I know this kind of follows on a previous question about adult studies, but I'm really looking for ideas on curriculum and materials.
Neither An Egg-Layer Nor a Pew-Warmer Be
Martha at Reflectionary has a creative suggestion:
In a past church, I created a program called Soul Spa. It contained a mixture of what I like to call galship, worship/devotional time, discussion and some sort of response (art/writing/contemplation time) which we shared as desired. I kept it short, purposefully, advertising it as being about as long as the time you would give to a pedicure. This was a Saturday morning group to accommodate working women, although it could certainly work in the evening. We gathered at 9 for coffee/tea and a homemade treat of some kind (people signed up to do it). I created a worship center built around the theme for the week, but also with a continuing element. So there might have been a candle, flowers, a cross, stones, a lovely branch, an odd thing I brought from home, an art image--the only limit is your imagination. I offered an opening reflection based on a scripture passage. I used stories about Jesus' encounters with women, but that was mostly to narrow the field. One session was passages from Mark, another session on passages from Luke. I wasn't there long enough to get to Matthew or John. After the devotional time, we would respond. At the entry level, it was something easy like coloring a mandala as an example of reflective or meditative practice. I provided the templates from a book. Later, as the group knew each other better and felt more comfortable, we created our own images or did some writing, and I needed to allow more time for sharing.
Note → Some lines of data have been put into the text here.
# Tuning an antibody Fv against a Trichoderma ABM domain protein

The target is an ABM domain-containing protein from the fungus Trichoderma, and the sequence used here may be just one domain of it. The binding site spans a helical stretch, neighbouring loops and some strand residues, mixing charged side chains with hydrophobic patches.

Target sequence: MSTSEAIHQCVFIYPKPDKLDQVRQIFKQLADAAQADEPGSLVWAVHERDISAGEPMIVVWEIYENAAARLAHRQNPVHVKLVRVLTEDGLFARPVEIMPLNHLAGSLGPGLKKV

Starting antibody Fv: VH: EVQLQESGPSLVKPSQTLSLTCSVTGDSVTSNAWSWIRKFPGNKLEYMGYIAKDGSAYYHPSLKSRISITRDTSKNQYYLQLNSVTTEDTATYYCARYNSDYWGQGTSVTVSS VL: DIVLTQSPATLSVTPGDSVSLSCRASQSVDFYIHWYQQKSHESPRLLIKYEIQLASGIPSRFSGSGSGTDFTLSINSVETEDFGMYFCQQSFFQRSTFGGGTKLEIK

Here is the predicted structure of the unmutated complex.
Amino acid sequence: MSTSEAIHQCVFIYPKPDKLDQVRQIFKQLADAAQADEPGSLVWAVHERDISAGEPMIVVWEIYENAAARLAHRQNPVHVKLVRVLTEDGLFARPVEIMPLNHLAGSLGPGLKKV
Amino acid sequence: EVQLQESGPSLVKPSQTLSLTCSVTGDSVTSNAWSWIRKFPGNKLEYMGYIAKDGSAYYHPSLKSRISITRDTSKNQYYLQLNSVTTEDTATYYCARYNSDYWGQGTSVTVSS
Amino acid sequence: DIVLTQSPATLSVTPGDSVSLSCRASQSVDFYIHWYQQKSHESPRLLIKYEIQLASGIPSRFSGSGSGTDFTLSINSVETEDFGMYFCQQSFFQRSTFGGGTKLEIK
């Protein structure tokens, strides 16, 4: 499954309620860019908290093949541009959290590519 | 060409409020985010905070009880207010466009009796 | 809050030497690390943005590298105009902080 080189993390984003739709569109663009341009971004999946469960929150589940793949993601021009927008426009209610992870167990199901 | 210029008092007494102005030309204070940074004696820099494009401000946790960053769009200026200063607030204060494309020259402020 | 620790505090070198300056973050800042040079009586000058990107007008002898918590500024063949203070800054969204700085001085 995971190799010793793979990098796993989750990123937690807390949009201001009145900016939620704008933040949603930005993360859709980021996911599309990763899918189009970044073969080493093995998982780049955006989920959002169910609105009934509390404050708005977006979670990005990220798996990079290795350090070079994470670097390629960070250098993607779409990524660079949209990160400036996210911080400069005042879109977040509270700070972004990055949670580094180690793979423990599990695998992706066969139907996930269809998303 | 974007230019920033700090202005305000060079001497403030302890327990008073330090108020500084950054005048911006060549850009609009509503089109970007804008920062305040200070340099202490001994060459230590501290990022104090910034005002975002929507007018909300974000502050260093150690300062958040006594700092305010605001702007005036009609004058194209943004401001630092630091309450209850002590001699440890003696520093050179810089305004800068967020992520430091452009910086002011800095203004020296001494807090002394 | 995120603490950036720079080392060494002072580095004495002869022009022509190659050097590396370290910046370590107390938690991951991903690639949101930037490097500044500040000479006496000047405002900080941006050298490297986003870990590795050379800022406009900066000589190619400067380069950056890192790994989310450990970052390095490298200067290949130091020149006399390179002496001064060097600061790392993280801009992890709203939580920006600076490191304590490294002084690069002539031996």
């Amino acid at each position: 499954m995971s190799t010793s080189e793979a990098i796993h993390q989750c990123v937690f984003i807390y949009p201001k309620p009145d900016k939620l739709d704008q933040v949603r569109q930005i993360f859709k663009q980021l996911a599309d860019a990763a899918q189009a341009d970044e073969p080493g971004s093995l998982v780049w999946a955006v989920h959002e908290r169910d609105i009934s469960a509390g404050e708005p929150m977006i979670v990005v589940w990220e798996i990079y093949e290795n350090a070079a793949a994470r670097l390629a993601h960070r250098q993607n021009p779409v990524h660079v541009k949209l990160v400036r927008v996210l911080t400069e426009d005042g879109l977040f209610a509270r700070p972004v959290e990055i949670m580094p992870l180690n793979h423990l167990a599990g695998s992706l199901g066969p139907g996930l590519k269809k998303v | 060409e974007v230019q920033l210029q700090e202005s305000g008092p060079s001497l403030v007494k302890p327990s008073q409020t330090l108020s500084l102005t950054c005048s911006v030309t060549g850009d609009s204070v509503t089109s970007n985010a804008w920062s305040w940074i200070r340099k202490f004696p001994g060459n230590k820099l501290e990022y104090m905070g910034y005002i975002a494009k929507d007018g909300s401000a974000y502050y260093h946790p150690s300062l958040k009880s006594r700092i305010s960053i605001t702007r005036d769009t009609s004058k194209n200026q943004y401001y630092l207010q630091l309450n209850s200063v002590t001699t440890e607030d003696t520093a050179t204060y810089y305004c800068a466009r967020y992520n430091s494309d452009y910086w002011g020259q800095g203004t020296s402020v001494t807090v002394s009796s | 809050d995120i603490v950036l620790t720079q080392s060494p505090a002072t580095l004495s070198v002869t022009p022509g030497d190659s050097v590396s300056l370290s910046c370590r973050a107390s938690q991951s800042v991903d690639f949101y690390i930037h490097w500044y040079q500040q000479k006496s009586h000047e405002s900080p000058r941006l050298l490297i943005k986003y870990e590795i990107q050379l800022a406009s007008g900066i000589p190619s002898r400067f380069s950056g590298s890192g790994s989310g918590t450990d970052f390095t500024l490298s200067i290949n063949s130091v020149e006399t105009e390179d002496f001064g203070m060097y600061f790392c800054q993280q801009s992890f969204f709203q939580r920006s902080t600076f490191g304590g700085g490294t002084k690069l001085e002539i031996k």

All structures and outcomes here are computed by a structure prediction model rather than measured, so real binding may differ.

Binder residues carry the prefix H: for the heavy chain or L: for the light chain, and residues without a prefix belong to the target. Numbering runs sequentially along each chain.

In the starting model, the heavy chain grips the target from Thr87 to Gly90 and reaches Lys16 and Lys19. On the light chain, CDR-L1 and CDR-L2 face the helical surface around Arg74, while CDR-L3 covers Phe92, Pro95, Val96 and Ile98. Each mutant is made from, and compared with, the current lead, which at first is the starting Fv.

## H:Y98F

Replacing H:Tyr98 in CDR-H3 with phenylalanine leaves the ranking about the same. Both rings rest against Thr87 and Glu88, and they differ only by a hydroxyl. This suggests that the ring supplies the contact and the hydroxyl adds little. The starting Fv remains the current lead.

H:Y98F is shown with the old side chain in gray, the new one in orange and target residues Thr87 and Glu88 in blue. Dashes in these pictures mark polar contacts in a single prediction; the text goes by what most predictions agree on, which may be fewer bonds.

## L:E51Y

As a closing, I sent people out with a task (write a letter to someone you haven't talked to in a long time/someone you miss) or a question or even a word to contemplate, in each case something coming out of either the gospel reading or the devotional I developed around it. We used a stack of cards with words for reflection in one six-week session. I had planned to use them only once, but people loved it so I brought them back in the following weeks. In another session, we used a set of stones with words from Isaiah written on them. I already had these and simply re-used them, but each week I had them arranged in some different way as part of the worship center. At the end of the six weeks we used them to construct a cairn.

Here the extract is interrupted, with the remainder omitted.